Not major money-makers
Making video for YouTube isn't making anyone rich, and production companies producing web fare operate on very low overhead and tiny margins, if they're making any profit at all. At least two have folded during the recession, ManiaTV and 60Frames. Several others are heavily venture-backed, and need to scale quickly.

But as audiences grow, they become more attractive to marketers looking for cheap video integrations. YouTube producers with their own sales operations routinely include YouTube in agency pitches, giving them entrée to brand-advertising dollars. And small content partners are routinely part of YouTube's pitch.

A few producers earn in excess of $1 million a month in the form of advertising revenue-sharing deals with YouTube, where the producer typically gets 55% of the gross. And because many of these companies live or die on small YouTube tweaks, such as a change to the home-page architecture, Google's VP-strategic partnerships, David Eun, includes YouTube's partners in talks about its plans through a program it calls Strategic Partner Development.

Some producers privately grumble that YouTube isn't doing enough and has courted Hollywood at their expense. It is making concessions to Hollywood that it won't grant to indie content providers, such as integrating proprietary video players for Disney and creating a "shows" section of the home page to showcase TV content away from the user-generated hoi polloi.

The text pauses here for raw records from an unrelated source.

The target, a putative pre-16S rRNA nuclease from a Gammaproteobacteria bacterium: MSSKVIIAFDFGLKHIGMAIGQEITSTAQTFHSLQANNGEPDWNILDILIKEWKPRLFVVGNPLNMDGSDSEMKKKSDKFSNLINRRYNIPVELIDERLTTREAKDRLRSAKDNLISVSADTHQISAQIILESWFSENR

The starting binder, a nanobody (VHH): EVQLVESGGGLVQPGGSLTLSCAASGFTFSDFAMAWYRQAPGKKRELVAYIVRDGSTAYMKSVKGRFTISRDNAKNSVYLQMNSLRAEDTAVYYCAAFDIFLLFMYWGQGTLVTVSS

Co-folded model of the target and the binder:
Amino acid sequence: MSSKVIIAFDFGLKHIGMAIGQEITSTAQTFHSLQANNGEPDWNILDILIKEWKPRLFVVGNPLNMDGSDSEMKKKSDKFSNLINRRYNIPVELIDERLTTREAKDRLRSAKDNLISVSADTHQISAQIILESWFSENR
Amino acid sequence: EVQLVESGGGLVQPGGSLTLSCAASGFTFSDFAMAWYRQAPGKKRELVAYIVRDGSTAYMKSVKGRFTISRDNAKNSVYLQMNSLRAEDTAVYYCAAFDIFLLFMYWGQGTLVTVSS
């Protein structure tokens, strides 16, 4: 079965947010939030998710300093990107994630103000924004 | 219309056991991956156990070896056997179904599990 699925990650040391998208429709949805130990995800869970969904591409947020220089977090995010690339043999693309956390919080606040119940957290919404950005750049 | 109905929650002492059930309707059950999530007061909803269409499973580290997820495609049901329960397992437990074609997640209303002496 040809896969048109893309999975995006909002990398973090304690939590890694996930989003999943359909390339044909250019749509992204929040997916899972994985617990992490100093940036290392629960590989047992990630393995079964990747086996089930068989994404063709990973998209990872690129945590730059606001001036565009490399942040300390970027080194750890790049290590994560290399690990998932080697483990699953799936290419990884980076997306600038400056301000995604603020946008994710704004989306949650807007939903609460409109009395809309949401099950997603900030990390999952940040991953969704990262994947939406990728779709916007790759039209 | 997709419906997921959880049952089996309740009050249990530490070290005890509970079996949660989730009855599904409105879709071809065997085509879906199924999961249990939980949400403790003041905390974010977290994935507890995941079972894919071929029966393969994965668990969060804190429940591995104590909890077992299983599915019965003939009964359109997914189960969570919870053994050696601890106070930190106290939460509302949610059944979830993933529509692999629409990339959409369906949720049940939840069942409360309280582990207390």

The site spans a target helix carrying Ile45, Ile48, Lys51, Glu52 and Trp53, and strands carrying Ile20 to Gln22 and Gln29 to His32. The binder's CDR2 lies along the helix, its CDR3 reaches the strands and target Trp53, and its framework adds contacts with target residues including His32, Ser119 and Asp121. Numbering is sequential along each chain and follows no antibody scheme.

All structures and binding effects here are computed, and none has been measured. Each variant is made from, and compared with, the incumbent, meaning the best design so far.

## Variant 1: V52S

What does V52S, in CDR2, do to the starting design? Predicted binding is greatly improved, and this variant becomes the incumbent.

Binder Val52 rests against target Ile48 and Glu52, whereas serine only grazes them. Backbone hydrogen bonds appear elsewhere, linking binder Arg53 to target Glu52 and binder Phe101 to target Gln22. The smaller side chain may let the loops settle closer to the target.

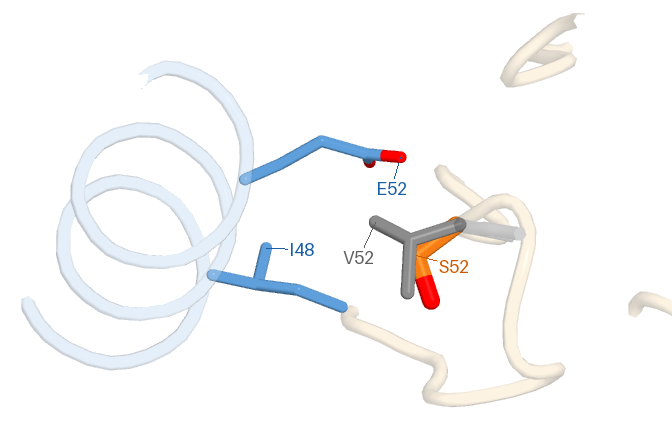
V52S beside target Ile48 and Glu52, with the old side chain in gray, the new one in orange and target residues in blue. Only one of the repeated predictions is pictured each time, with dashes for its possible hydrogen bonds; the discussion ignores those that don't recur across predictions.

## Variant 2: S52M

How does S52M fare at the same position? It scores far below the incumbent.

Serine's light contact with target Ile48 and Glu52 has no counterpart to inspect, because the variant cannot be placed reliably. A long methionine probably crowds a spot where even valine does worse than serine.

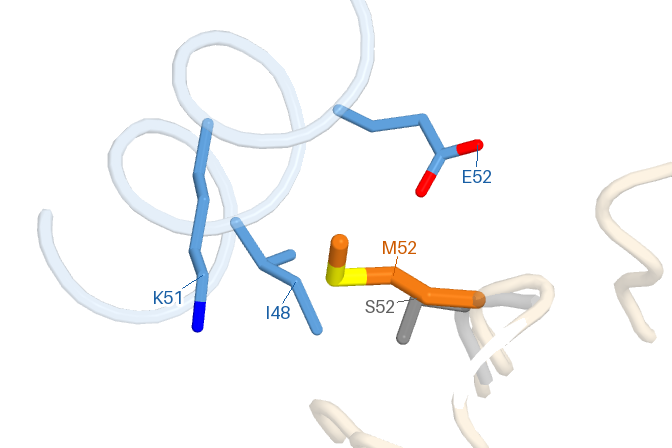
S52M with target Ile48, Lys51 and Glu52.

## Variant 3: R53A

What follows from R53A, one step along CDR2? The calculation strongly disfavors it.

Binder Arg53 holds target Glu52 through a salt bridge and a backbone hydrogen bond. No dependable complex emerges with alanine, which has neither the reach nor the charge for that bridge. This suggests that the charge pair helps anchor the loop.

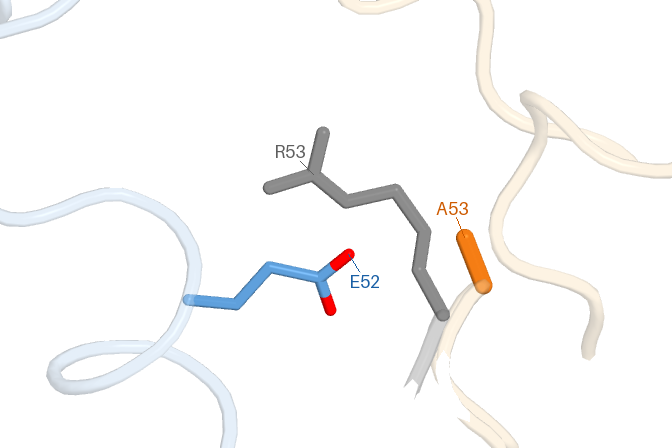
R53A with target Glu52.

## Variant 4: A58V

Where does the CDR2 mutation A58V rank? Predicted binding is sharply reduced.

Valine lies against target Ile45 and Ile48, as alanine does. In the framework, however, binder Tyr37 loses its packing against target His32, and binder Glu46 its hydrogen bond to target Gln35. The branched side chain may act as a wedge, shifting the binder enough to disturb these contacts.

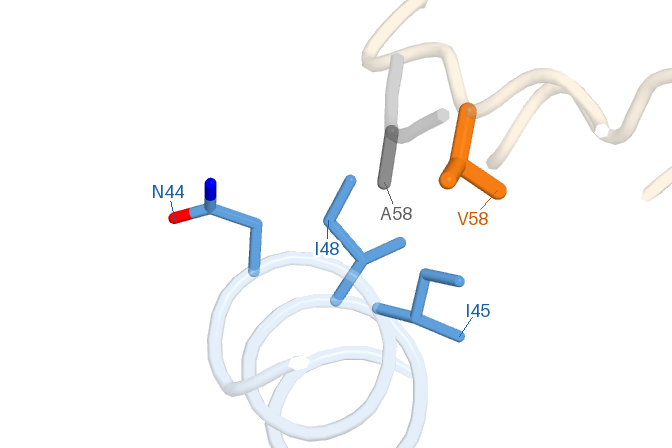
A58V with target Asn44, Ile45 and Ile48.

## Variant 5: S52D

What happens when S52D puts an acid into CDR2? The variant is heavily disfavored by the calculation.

YouTube softened its TV-only stance in that section, but it's unclear who will get showcased and who won't. Spokesman Aaron Zamost said YouTube is "flexible" on the content that ends up there and wouldn't rule out "graduating the most popular content from these kinds of midtail partners to the 'shows' section." The genre, he said, is a key way YouTube hopes to boost the percentage of videos it can sell to advertisers.

YouTube has begun working with Blip.tv, which is accumulating 70 million views a month with energetic little web shows such as "Average Betty" and the "The Mortified Shoebox Show," and Freewheel, a video-ad server founded by ex-DoubleClick execs that makes it easier for both producers and YouTube to sell video ad inventory.

"In the end, what works for YouTube is to be the default place to watch video online, like Craigslist for classified ads or Google for search," said Jim Louderback, CEO of Revision3. "In order to do that, they have to have everything there."